Professor Eager does not want to see risk removed from playgrounds. On the contrary, he thinks exposing children to risk is vital in raising well-balanced and happy kids. But monkey bars, he said, are a hazard.
"Monkey bars were OK when I was a kid 60 years ago, but they’re not an appropriate form of play equipment in 2018," Professor Eager said.
The playground guru wants monkey bars replaced with space nets, the 3D rope structures which have been popping up in playgrounds like spider webs.
For decades, people such as Professor Eager have waged war against the monkey bars of yore: the old school ones which soared metres above bone-breaking concrete, wide gaps yawning between metal bars, often baking in the sun.
The Standards Australia's committee sets the standards, which have seen monkey bars become lower to the ground, more compact, the surface beneath them softer (bark mulch more than 40 centimetres thick is recommended).
Playground safety advocates say space nets better hold large numbers and break the fall of children who come off them.Credit:Peter Hardin
But in recent years his committee has been advocating space nets, which break children's falls, rather than monkey bars, which don't.

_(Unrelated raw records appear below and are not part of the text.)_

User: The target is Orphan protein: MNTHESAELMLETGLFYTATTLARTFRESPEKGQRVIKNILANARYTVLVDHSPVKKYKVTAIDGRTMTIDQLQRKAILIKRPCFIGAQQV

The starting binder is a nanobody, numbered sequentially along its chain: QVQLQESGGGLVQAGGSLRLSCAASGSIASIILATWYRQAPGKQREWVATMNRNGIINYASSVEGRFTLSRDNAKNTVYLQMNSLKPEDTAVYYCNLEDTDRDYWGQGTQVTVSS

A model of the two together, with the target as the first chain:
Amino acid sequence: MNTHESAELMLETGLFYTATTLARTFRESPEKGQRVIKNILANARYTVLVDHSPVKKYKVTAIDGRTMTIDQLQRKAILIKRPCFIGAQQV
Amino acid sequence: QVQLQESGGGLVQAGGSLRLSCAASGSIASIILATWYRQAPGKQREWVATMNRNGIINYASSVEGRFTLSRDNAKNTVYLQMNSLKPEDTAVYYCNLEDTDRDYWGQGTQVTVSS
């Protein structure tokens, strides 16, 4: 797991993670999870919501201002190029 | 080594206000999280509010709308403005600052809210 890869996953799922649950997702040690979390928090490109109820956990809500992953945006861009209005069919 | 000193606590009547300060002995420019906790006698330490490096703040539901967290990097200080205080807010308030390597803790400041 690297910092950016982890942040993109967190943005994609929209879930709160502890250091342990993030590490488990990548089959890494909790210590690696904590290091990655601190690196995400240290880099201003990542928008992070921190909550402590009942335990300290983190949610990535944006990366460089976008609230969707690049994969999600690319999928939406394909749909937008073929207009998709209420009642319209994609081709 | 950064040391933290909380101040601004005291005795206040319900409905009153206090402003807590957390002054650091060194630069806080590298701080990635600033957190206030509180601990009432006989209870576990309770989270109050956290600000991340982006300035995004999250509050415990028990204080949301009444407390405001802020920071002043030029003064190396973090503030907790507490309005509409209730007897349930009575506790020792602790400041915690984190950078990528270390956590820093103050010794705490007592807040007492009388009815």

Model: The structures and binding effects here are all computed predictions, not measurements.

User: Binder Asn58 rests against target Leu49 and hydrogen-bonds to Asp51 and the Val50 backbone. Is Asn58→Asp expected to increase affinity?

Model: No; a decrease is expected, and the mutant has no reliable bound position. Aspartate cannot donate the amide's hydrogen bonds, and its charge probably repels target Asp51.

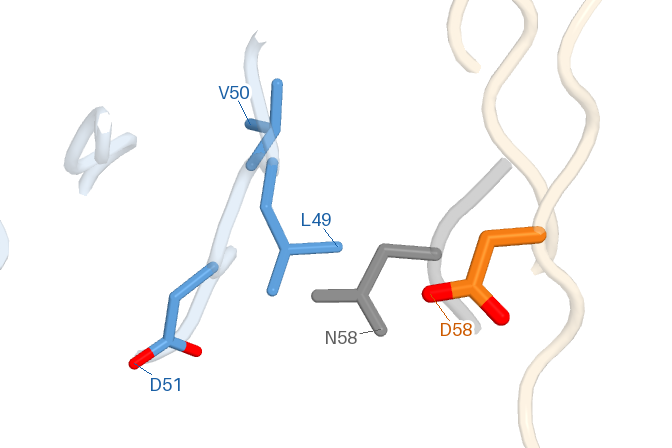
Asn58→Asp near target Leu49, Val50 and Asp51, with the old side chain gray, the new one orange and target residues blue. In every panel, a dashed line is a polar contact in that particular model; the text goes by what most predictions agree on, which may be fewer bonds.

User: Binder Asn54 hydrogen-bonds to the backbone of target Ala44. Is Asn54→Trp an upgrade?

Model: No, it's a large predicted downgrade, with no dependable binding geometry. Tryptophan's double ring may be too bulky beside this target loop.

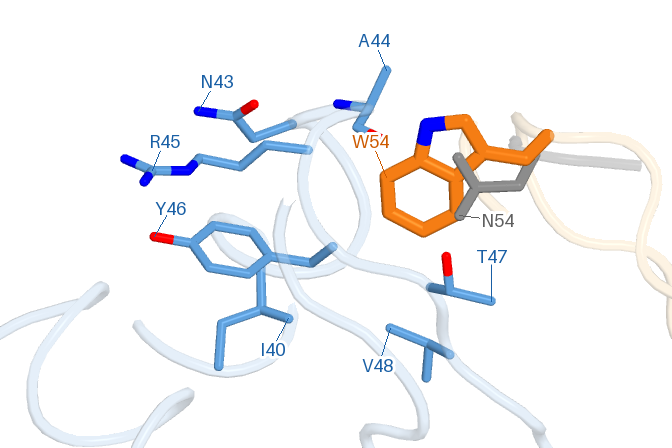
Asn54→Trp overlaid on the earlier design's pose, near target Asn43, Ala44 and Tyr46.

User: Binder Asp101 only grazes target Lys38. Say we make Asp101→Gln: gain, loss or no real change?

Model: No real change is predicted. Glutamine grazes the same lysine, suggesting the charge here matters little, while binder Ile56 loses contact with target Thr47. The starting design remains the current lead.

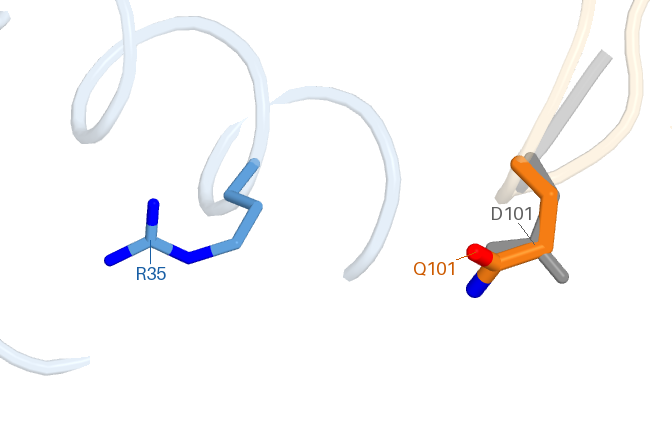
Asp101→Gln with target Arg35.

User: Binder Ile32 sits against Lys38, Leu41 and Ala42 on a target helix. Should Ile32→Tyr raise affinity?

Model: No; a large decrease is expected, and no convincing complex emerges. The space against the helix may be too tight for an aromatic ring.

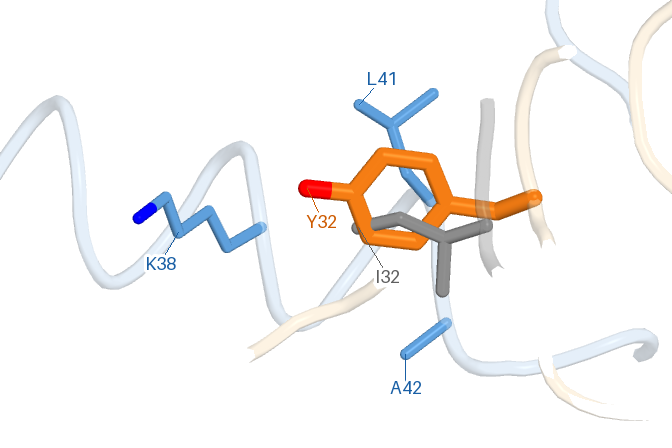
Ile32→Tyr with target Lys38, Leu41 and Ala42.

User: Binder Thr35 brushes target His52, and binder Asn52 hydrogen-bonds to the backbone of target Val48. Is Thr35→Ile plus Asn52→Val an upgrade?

Professor Eager said where monkey bars had been replaced, injury rates had fallen.
"Most councils and schools have been pulling [monkey bars] out and replacing them with spatial nets … [but] not as quickly as we'd like," he said.
All the while, playgrounds have been sending a steady stream of injured children to the doctors.
On Thursday, Macquarie University Associate Professor Rebecca Mitchell addressed a National Kidsafe symposium in Sydney on the "orthopaedic trauma of playground falls".
The centre for Healthcare Resilience and Implementation researcher's findings came from a 10-year analysis of childhood hospitalisation in Australia.
In the decade up to 2012, 56,723 children went to hospital after a playground fall. Of those, 80 per cent were considered minor injuries, such as fractured arms, 17 per cent moderate (such as fractured femur) and 2 per cent were serious injuries, such as brain trauma.
Boys were only slightly more likely to be injured (54 per cent) and the most injury-prone age bracket were the 6 to 10 year olds.
Trampolines and "playground climbing apparatus" each accounted for about one third of those trips to the hospital.
"Falls are one of the biggest causes of hospitalisation for children … then road transport," Ms Mitchell said.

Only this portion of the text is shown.